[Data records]

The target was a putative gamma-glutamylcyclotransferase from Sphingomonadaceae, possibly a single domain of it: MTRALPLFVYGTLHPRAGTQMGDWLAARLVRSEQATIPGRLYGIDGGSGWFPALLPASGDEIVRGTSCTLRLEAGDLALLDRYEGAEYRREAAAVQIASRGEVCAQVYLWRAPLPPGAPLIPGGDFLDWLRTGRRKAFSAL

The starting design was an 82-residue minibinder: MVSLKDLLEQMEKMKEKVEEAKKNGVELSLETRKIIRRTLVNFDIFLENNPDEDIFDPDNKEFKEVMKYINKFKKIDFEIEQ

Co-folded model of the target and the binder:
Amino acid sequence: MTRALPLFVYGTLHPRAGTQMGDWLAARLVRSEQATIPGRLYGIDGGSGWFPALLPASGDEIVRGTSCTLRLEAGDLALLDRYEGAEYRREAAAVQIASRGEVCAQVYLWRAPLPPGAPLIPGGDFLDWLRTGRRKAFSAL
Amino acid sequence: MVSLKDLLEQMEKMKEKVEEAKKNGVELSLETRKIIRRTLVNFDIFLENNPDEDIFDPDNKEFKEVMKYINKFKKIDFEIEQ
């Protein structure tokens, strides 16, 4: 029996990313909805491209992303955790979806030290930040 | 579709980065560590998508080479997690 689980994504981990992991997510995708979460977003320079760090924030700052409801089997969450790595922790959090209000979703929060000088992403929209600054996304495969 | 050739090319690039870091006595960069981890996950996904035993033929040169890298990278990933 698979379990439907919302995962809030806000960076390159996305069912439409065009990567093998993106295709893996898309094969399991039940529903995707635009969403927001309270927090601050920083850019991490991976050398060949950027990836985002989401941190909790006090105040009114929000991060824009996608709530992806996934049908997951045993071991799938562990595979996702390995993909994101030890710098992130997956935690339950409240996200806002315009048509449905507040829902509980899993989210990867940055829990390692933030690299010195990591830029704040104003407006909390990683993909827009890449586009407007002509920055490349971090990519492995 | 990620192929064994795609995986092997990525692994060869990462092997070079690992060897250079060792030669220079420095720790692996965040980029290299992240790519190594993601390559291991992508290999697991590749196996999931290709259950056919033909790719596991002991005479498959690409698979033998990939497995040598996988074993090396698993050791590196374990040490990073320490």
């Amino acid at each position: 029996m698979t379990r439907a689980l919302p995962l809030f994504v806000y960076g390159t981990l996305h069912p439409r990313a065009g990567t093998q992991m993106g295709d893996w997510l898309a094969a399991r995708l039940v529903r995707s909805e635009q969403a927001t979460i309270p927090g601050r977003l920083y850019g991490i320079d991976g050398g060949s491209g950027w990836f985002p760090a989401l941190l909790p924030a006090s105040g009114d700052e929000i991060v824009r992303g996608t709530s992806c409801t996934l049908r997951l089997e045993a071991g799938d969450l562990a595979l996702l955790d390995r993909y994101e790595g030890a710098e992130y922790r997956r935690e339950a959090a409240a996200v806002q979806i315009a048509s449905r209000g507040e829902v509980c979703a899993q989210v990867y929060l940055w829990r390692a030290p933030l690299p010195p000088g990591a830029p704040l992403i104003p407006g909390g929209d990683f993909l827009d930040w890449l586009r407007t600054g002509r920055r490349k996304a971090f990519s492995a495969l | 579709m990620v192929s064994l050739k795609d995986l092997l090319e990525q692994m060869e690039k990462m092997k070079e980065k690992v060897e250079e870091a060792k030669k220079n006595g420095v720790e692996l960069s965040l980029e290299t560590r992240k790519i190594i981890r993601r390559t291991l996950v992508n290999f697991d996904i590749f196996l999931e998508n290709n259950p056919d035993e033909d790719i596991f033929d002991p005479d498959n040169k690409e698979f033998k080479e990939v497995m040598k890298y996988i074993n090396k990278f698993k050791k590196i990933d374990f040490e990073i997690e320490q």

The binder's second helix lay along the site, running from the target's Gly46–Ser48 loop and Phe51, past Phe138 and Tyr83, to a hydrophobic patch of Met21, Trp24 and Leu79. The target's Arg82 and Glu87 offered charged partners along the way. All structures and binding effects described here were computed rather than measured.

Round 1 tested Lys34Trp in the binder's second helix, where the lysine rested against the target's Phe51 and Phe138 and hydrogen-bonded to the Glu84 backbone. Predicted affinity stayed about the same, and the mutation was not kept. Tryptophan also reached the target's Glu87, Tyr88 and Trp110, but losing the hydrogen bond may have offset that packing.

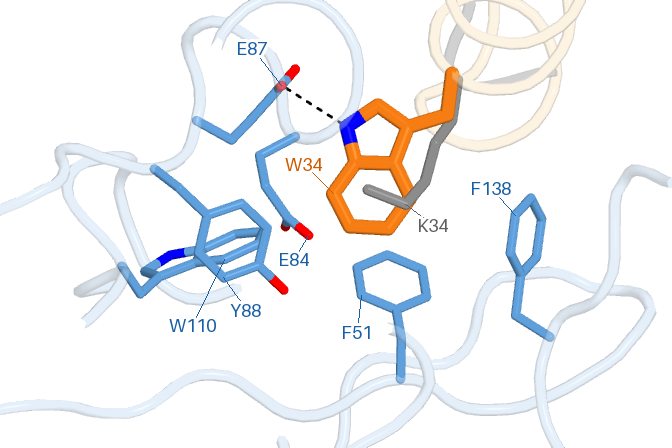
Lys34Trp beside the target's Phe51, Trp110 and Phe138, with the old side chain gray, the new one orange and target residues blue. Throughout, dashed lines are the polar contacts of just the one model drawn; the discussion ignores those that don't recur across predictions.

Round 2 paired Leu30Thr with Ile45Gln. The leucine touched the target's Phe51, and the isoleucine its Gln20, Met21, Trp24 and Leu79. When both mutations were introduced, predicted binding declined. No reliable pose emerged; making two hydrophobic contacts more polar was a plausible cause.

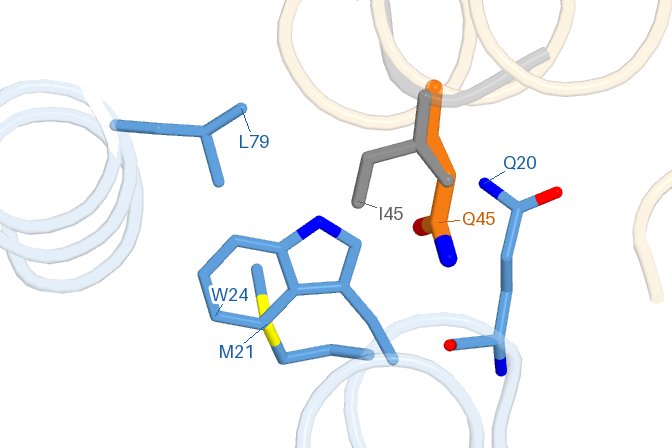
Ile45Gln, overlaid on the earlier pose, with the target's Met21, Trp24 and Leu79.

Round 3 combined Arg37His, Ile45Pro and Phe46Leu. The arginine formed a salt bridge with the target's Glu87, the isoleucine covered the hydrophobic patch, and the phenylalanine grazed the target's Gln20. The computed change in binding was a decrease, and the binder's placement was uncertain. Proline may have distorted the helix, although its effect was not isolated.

| Problem to work on |
The answer must be every line of the entries that includes the word "model".

| Response |
Co-folded model of the target and the binder:
Lys34Trp beside the target's Phe51, Trp110 and Phe138, with the old side chain gray, the new one orange and target residues blue. Throughout, dashed lines are the polar contacts of just the one model drawn; the discussion ignores those that don't recur across predictions.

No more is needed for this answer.